Give again the lines of the data from its first line through the line with "The two are". Change nothing.
*** Opening Data for review ***
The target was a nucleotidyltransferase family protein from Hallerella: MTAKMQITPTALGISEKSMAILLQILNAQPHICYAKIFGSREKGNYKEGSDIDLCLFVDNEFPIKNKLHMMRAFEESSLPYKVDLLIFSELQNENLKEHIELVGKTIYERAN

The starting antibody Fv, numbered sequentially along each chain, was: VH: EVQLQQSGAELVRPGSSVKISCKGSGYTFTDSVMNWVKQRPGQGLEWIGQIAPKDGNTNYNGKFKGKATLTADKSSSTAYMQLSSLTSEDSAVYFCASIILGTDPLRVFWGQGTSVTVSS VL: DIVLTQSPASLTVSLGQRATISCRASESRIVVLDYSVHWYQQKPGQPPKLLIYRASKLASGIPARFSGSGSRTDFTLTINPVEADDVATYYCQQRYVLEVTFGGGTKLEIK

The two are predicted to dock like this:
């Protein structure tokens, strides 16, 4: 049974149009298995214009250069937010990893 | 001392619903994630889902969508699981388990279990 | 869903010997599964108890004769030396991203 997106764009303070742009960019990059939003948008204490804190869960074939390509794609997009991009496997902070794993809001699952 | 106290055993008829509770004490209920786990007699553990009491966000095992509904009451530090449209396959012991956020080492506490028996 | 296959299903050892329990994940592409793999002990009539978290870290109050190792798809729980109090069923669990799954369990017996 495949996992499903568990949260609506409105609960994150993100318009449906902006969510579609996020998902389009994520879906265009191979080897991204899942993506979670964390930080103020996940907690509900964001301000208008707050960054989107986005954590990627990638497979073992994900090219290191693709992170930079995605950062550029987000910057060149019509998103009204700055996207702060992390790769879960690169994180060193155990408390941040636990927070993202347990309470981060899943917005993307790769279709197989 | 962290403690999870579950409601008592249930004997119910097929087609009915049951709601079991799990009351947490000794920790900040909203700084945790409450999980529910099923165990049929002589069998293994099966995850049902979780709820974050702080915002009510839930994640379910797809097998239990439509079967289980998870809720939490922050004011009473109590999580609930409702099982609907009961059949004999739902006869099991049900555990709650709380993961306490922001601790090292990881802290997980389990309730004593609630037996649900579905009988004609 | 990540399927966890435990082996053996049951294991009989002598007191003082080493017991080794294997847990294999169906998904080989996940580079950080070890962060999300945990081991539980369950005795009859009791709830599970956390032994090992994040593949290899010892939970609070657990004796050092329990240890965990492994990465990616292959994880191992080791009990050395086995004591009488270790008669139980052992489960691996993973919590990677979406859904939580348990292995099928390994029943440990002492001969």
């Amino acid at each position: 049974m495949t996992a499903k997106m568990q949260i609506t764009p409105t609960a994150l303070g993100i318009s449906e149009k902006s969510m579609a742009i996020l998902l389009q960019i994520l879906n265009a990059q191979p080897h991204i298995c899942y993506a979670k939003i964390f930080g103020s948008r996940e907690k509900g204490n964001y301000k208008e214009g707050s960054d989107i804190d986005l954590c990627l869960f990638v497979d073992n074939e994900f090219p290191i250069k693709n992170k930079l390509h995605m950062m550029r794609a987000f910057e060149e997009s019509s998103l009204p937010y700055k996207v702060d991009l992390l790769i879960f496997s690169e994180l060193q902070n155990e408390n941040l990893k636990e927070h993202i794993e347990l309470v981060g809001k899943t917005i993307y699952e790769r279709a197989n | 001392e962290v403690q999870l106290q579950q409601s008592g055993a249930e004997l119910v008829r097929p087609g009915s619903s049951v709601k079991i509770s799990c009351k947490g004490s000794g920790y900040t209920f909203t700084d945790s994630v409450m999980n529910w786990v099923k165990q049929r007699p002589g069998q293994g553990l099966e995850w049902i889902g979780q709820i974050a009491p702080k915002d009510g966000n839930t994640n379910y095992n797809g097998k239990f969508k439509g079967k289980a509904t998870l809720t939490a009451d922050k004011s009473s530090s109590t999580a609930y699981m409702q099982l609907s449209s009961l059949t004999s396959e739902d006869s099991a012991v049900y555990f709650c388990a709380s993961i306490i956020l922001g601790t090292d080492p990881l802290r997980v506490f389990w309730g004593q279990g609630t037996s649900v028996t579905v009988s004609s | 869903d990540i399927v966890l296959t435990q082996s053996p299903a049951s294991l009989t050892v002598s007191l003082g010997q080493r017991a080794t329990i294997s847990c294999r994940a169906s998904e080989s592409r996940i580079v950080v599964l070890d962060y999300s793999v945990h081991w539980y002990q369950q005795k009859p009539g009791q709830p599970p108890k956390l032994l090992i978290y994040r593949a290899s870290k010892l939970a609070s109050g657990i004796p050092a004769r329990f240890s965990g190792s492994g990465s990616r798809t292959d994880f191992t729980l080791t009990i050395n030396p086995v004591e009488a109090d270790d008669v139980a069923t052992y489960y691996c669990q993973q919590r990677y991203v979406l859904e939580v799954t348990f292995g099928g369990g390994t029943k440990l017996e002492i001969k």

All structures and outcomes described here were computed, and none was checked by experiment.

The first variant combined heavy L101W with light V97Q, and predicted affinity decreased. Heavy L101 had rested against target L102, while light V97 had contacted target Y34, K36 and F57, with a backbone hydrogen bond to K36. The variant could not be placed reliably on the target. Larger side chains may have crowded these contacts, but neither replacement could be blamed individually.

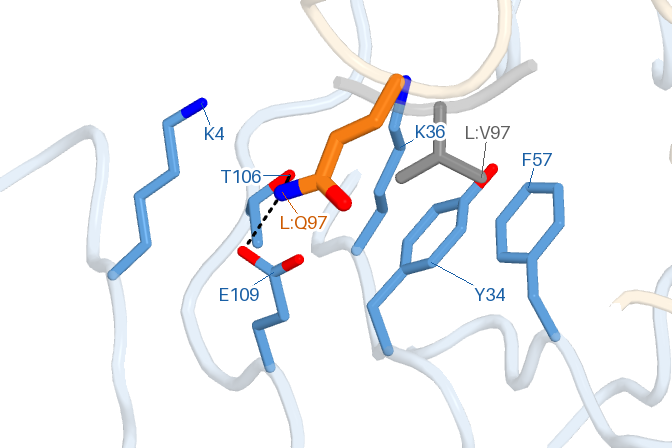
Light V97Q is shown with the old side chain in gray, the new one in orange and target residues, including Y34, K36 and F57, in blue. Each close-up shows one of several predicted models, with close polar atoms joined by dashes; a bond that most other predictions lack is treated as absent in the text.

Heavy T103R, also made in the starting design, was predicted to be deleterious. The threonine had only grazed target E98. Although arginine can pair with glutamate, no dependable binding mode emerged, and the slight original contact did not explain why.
*** Closing Data for review ***
▸ **Solution below**
The target was a nucleotidyltransferase family protein from Hallerella: MTAKMQITPTALGISEKSMAILLQILNAQPHICYAKIFGSREKGNYKEGSDIDLCLFVDNEFPIKNKLHMMRAFEESSLPYKVDLLIFSELQNENLKEHIELVGKTIYERAN

The starting antibody Fv, numbered sequentially along each chain, was: VH: EVQLQQSGAELVRPGSSVKISCKGSGYTFTDSVMNWVKQRPGQGLEWIGQIAPKDGNTNYNGKFKGKATLTADKSSSTAYMQLSSLTSEDSAVYFCASIILGTDPLRVFWGQGTSVTVSS VL: DIVLTQSPASLTVSLGQRATISCRASESRIVVLDYSVHWYQQKPGQPPKLLIYRASKLASGIPARFSGSGSRTDFTLTINPVEADDVATYYCQQRYVLEVTFGGGTKLEIK

The two are predicted to dock like this:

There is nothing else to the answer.